*RAW DATA:*

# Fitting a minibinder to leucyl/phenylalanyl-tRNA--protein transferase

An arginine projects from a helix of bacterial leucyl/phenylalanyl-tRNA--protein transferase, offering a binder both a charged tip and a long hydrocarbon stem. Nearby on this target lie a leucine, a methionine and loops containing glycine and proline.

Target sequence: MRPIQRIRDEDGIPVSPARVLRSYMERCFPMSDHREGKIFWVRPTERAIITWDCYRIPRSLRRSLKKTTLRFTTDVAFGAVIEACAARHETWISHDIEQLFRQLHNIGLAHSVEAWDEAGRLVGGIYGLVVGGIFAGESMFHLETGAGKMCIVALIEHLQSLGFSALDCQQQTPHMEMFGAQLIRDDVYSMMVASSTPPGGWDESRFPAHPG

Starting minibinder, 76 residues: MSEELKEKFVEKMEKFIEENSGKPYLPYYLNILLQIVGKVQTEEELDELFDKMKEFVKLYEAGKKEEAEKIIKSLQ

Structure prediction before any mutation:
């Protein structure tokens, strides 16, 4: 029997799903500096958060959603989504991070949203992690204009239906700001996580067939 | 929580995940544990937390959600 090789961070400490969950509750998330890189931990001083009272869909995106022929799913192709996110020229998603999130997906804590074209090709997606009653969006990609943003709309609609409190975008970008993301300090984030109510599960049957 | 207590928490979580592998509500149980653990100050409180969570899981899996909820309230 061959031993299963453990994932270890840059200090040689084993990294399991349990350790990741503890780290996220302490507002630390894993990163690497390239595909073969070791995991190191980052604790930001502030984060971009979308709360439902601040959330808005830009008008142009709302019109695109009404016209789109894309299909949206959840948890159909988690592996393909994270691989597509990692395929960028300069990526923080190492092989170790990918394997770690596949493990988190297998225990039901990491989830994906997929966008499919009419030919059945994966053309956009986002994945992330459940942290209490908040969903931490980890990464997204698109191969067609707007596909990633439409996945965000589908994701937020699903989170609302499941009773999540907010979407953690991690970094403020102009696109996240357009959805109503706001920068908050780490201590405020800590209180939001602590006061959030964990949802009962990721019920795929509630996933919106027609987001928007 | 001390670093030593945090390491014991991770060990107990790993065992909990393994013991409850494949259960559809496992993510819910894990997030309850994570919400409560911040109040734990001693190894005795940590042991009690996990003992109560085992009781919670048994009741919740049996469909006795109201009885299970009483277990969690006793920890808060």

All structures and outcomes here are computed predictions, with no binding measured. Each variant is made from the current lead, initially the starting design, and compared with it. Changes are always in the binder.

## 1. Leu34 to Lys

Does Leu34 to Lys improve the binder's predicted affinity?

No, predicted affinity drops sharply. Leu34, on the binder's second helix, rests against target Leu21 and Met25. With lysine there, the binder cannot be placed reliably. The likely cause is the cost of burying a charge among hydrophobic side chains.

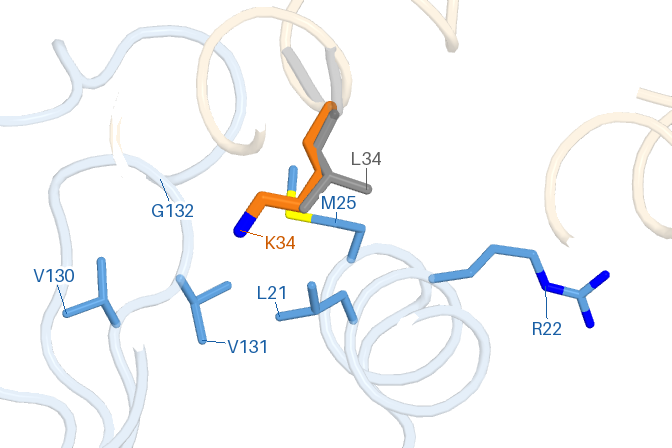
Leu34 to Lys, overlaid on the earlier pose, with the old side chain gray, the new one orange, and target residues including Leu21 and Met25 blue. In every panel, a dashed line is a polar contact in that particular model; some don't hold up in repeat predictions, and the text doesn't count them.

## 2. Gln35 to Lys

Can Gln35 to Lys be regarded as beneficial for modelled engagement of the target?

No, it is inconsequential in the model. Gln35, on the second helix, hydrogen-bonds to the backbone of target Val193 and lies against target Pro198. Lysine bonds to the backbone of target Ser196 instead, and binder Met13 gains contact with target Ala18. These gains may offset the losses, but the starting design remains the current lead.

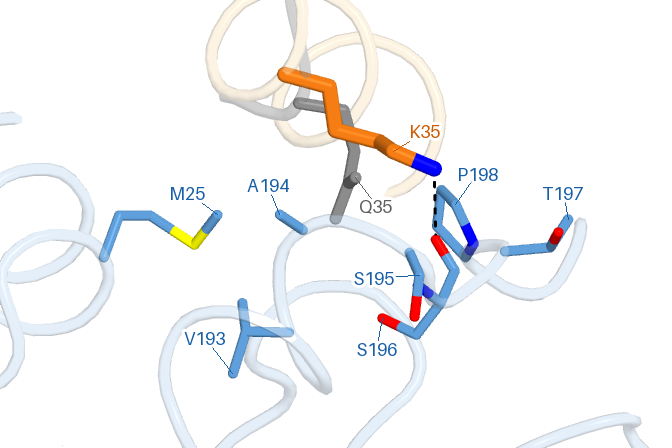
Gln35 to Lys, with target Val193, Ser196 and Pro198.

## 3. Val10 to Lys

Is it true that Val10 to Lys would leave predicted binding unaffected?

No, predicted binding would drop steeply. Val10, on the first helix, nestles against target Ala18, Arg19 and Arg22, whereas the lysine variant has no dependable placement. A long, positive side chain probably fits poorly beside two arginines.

*EXERCISE INSTRUCTIONS:* Whenever a line in the listing above includes the word "current", return that line.

*EXERCISE SOLUTION:*
All structures and outcomes here are computed predictions, with no binding measured. Each variant is made from the current lead, initially the starting design, and compared with it. Changes are always in the binder.
No, it is inconsequential in the model. Gln35, on the second helix, hydrogen-bonds to the backbone of target Val193 and lies against target Pro198. Lysine bonds to the backbone of target Ser196 instead, and binder Met13 gains contact with target Ala18. These gains may offset the losses, but the starting design remains the current lead.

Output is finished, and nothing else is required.